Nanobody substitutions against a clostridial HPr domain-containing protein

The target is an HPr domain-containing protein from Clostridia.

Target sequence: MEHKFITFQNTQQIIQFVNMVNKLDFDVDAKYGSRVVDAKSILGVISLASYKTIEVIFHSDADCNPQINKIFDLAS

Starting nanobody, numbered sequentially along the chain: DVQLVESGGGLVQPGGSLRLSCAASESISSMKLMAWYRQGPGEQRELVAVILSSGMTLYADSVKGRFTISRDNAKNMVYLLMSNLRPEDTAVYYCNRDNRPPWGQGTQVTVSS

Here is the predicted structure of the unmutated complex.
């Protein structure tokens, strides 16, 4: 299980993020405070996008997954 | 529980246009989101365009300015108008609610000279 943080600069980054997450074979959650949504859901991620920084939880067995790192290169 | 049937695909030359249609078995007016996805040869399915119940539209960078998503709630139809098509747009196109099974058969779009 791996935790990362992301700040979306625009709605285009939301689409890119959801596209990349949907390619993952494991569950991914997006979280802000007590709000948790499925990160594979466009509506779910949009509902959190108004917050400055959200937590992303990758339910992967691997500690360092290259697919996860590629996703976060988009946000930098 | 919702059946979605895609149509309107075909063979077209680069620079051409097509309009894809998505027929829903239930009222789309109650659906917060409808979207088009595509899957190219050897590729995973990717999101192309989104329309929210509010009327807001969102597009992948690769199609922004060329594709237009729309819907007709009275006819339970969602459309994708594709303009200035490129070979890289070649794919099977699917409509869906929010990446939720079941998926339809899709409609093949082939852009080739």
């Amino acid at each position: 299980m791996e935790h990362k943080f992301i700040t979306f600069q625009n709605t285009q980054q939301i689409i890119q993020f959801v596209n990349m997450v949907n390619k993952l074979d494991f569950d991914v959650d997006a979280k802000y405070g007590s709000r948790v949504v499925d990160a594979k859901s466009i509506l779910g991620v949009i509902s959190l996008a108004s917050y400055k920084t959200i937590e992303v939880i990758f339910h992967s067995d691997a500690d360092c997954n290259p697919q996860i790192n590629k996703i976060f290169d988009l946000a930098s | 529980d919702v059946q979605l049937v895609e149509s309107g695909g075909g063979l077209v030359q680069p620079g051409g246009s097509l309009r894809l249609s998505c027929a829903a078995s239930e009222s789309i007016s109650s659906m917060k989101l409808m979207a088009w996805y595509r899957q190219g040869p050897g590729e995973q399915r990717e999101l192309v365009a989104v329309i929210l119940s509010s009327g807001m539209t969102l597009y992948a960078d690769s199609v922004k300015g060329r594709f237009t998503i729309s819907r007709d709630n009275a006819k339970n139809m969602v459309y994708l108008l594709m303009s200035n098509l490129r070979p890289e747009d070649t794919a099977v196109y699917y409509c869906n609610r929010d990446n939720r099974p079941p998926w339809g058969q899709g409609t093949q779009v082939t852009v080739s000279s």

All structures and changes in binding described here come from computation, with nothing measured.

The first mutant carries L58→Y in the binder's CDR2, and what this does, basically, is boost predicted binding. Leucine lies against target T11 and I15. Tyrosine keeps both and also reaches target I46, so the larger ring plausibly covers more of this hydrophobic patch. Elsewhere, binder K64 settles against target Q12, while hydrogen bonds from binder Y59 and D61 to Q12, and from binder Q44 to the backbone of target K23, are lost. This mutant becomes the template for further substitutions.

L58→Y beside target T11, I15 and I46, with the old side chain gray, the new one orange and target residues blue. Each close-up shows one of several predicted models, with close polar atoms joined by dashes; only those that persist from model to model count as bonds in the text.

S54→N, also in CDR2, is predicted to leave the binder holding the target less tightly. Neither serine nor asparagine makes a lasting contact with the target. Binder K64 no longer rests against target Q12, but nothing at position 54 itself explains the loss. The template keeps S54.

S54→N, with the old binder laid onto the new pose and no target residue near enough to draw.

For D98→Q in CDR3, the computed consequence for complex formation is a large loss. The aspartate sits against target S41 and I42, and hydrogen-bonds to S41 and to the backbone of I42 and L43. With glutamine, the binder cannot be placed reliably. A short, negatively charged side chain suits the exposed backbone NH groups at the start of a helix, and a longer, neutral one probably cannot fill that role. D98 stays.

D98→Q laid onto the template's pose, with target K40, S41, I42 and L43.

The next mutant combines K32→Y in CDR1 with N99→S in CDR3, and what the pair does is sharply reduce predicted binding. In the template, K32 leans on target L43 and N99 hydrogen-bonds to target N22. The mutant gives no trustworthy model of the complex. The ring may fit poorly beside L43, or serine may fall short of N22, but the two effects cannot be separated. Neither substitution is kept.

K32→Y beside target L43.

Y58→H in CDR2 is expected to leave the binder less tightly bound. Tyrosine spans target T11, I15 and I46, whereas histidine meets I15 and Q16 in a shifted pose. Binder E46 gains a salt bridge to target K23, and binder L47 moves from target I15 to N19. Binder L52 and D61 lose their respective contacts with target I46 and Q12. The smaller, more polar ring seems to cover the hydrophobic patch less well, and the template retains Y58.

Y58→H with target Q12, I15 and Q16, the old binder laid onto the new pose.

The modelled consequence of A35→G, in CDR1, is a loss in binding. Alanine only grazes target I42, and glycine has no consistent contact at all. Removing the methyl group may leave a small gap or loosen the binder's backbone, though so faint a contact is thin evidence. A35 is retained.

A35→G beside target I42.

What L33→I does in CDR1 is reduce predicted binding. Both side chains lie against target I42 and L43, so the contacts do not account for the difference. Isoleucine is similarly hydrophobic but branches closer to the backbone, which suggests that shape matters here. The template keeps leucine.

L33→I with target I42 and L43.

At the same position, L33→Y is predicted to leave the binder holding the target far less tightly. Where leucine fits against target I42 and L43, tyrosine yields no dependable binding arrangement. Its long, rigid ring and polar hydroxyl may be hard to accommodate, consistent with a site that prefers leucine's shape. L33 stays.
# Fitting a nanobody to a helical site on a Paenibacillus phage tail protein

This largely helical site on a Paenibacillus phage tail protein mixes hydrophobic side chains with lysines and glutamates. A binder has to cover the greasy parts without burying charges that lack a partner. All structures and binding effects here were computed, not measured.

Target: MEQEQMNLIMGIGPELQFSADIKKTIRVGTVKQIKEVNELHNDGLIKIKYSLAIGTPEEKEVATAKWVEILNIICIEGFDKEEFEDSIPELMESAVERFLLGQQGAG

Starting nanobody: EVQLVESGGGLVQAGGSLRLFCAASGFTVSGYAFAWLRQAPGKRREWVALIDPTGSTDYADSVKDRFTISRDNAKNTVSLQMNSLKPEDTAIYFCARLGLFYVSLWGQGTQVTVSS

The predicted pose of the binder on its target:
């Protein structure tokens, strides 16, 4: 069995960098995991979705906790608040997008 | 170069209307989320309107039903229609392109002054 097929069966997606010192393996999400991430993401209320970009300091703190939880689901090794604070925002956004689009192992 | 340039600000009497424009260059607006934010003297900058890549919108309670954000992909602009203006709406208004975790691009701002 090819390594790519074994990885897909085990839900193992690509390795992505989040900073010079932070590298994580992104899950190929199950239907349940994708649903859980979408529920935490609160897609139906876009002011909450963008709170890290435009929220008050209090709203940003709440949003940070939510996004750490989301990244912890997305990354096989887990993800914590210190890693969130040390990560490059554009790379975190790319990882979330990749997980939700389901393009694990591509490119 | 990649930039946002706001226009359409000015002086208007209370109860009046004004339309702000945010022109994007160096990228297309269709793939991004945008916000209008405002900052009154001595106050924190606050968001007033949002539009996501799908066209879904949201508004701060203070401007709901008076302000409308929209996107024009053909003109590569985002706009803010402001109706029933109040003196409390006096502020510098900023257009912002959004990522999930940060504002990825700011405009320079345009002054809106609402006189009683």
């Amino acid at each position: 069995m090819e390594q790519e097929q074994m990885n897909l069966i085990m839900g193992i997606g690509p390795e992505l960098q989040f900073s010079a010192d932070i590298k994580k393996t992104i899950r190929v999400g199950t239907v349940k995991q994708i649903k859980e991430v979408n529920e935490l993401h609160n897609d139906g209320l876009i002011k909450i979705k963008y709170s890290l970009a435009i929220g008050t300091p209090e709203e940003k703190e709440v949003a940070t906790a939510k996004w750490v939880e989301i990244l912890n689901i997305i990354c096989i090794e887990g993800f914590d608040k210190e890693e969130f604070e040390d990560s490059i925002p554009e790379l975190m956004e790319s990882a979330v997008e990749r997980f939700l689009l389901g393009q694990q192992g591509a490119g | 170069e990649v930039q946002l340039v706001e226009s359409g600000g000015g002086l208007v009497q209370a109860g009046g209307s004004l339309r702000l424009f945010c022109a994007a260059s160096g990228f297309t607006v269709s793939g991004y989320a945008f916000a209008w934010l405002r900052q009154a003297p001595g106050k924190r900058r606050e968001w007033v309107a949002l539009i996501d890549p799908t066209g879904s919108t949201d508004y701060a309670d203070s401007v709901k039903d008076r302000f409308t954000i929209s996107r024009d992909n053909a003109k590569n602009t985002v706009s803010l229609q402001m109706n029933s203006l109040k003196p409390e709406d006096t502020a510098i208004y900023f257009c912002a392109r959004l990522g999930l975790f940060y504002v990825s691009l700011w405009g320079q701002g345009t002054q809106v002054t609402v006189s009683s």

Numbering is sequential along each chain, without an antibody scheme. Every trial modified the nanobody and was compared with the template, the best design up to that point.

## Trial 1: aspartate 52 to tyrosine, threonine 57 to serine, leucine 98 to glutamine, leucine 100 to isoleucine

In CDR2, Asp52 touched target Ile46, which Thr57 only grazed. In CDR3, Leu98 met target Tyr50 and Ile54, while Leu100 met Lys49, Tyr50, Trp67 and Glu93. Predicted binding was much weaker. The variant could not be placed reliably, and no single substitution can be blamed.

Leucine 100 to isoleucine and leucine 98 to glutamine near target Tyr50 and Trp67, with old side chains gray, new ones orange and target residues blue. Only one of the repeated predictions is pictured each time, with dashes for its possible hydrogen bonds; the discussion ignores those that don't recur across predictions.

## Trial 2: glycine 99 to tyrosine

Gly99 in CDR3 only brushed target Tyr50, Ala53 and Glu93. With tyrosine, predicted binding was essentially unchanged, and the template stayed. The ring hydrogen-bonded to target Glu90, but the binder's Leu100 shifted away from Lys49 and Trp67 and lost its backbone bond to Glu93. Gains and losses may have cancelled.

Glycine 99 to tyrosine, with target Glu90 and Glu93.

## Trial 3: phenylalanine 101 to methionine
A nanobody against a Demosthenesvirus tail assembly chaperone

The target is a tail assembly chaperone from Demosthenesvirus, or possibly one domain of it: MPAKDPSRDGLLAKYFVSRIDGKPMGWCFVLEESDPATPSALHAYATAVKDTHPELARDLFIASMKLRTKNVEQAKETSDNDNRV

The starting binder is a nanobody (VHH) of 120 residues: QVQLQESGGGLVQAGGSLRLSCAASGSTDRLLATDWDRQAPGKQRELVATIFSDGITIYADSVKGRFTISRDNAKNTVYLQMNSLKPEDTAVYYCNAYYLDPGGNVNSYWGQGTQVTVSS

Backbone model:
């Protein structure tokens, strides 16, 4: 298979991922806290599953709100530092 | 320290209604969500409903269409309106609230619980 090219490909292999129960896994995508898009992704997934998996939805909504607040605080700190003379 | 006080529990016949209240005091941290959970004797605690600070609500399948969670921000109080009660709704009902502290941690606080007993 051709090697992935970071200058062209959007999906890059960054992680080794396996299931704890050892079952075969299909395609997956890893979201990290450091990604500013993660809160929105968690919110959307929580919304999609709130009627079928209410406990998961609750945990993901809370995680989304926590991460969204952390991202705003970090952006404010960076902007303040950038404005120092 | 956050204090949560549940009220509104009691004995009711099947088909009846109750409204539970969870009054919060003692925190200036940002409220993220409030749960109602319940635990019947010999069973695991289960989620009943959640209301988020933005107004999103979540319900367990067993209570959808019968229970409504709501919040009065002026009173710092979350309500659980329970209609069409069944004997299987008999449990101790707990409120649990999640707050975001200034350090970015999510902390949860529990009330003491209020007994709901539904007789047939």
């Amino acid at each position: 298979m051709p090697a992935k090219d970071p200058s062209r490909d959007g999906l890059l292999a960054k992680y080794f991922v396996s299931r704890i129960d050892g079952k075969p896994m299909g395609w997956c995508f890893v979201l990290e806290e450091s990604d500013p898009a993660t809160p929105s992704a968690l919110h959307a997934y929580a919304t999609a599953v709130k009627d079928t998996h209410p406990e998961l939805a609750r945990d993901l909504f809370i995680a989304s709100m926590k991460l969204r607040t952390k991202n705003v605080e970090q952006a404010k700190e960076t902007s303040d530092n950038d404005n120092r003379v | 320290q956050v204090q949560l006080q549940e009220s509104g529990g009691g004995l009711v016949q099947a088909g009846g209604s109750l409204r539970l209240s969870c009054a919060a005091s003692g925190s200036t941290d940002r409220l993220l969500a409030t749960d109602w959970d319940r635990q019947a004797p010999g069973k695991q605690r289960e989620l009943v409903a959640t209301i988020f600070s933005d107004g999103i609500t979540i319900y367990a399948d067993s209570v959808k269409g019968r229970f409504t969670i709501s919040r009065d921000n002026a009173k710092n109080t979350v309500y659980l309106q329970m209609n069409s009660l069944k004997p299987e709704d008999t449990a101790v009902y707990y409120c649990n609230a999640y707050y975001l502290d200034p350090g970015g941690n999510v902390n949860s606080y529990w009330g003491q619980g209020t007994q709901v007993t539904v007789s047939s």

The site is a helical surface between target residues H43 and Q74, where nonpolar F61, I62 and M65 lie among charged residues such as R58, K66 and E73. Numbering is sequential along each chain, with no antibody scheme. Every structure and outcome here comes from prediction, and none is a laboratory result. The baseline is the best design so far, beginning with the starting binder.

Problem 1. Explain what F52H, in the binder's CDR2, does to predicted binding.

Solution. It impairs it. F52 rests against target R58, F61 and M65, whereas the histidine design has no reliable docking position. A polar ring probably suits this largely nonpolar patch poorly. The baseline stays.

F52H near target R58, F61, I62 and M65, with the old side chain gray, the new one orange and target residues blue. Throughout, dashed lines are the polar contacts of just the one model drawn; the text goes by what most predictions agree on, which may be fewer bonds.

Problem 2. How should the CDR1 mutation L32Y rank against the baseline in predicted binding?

----

**WHAT THIS TASK INVOLVES:**
Wherever the line holding "# Fitting a" falls in the entries above, copy exactly from it through the line holding "The predicted pose", inclusive, and add nothing.

**WRITTEN RESPONSE:**
# Fitting a nanobody to a helical site on a Paenibacillus phage tail protein

This largely helical site on a Paenibacillus phage tail protein mixes hydrophobic side chains with lysines and glutamates. A binder has to cover the greasy parts without burying charges that lack a partner. All structures and binding effects here were computed, not measured.

Target: MEQEQMNLIMGIGPELQFSADIKKTIRVGTVKQIKEVNELHNDGLIKIKYSLAIGTPEEKEVATAKWVEILNIICIEGFDKEEFEDSIPELMESAVERFLLGQQGAG

Starting nanobody: EVQLVESGGGLVQAGGSLRLFCAASGFTVSGYAFAWLRQAPGKRREWVALIDPTGSTDYADSVKDRFTISRDNAKNTVSLQMNSLKPEDTAIYFCARLGLFYVSLWGQGTQVTVSS

The predicted pose of the binder on its target:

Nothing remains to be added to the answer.